▶ **Task goal**: When you reach the line in the data below that contains "L102I is overlaid", please start repeating lines exactly, and stop after the line that contains "L54I is shown", repeating nothing else.
*** Opening of Records to use ***
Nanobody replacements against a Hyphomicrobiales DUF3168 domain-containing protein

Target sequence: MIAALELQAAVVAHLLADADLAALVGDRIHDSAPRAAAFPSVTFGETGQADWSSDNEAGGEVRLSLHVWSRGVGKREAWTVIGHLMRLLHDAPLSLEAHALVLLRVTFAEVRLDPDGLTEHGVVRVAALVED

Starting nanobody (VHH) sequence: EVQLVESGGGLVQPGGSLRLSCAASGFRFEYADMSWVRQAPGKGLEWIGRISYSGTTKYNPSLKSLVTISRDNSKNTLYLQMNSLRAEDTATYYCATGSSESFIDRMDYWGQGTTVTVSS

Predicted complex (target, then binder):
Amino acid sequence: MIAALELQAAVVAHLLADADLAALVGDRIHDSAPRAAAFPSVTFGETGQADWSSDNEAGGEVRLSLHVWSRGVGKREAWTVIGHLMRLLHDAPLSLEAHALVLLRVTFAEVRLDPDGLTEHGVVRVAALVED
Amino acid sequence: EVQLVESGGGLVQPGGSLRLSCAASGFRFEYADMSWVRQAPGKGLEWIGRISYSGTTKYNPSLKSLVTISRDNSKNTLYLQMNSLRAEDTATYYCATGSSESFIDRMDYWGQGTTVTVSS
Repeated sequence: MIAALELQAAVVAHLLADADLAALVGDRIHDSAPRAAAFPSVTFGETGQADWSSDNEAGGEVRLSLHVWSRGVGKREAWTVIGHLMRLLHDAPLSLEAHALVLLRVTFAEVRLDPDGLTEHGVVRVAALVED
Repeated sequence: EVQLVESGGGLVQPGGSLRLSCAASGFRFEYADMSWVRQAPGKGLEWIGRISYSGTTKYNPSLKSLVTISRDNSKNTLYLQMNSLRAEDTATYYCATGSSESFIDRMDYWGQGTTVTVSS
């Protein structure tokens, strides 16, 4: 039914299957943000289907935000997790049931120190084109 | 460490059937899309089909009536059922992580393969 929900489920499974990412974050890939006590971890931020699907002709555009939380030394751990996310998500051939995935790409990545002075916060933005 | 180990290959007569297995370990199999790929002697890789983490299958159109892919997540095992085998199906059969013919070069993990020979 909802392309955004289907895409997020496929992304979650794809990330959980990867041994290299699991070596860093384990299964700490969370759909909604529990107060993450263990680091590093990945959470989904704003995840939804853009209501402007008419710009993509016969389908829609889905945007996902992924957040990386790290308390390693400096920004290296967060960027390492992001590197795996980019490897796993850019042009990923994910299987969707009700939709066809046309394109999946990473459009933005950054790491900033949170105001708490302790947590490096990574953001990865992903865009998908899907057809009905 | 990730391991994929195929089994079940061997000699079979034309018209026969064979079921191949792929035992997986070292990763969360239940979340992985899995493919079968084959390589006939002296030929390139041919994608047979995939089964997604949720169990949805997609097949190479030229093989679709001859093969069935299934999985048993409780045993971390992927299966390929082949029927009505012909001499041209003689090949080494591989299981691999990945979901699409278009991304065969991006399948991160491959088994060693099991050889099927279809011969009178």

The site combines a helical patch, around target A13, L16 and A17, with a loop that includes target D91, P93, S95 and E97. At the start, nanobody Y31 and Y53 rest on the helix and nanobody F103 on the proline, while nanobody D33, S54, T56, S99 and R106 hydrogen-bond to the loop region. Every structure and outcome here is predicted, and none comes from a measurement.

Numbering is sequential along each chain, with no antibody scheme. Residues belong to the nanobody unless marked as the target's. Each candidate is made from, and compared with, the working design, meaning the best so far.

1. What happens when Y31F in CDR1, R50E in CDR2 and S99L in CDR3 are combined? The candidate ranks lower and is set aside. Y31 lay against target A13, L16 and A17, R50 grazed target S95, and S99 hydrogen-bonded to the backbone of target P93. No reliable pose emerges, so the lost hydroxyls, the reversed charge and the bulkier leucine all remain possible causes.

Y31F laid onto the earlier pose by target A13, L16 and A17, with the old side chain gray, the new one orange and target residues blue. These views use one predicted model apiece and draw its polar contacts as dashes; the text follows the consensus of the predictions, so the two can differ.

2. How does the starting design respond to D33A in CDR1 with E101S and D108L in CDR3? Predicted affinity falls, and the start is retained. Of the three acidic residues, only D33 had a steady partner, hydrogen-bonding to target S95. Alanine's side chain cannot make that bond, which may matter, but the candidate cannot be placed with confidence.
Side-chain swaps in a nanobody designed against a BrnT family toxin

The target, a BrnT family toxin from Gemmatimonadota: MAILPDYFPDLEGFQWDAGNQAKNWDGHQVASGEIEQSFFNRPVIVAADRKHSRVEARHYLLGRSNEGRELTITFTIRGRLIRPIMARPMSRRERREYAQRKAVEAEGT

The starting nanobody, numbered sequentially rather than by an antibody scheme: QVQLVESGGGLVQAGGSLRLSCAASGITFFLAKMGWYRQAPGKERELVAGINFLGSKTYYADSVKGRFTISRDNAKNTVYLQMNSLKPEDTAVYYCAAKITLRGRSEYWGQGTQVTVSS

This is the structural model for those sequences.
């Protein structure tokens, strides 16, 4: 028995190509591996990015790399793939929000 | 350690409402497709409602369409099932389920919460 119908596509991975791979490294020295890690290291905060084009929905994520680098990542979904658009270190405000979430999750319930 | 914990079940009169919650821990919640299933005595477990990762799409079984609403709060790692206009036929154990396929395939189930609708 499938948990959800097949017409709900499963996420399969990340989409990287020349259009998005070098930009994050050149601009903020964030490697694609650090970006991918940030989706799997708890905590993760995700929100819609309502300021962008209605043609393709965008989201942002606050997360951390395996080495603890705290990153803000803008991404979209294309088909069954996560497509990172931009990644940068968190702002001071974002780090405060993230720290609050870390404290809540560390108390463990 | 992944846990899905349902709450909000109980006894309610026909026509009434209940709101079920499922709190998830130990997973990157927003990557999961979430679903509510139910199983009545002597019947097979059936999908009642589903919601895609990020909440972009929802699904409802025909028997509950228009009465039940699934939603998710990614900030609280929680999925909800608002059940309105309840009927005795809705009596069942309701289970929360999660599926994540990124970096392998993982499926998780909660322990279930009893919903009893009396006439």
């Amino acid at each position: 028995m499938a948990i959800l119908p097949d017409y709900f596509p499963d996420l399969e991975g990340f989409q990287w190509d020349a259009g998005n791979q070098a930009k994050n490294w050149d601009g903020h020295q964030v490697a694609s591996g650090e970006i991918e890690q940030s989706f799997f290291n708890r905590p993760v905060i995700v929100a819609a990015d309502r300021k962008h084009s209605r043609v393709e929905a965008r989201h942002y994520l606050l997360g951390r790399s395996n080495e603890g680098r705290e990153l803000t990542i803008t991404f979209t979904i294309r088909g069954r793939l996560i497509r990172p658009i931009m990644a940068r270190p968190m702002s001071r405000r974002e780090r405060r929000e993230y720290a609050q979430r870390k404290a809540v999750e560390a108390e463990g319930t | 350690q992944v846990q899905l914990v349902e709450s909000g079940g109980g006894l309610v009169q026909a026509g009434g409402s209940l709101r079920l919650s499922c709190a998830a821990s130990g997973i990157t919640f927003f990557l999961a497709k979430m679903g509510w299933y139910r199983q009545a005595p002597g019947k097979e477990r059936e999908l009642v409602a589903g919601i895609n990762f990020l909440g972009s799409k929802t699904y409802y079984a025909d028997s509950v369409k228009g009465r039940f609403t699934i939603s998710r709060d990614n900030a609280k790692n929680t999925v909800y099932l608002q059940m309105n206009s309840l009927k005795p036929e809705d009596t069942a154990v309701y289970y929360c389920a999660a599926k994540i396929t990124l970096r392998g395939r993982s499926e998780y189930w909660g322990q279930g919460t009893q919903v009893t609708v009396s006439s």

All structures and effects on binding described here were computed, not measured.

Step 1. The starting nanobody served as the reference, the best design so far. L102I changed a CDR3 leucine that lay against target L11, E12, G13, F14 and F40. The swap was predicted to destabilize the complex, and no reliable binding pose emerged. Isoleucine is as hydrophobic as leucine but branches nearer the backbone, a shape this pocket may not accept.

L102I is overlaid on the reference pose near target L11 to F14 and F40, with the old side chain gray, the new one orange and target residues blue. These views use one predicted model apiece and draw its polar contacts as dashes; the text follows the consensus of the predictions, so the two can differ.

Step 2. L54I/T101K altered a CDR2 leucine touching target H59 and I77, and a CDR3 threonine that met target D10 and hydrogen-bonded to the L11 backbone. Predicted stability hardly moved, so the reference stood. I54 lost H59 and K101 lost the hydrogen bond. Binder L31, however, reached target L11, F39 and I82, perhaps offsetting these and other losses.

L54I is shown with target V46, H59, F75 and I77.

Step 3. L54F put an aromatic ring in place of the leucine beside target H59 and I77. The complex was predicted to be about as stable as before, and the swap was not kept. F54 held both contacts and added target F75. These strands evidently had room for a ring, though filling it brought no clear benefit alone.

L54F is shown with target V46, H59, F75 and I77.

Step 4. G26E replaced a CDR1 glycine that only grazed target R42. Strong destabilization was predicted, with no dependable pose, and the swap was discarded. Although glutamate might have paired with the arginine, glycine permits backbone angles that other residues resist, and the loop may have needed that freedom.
*** Close of Records to use ***
▶ **Reply**:
L102I is overlaid on the reference pose near target L11 to F14 and F40, with the old side chain gray, the new one orange and target residues blue. These views use one predicted model apiece and draw its polar contacts as dashes; the text follows the consensus of the predictions, so the two can differ.

Step 2. L54I/T101K altered a CDR2 leucine touching target H59 and I77, and a CDR3 threonine that met target D10 and hydrogen-bonded to the L11 backbone. Predicted stability hardly moved, so the reference stood. I54 lost H59 and K101 lost the hydrogen bond. Binder L31, however, reached target L11, F39 and I82, perhaps offsetting these and other losses.

L54I is shown with target V46, H59, F75 and I77.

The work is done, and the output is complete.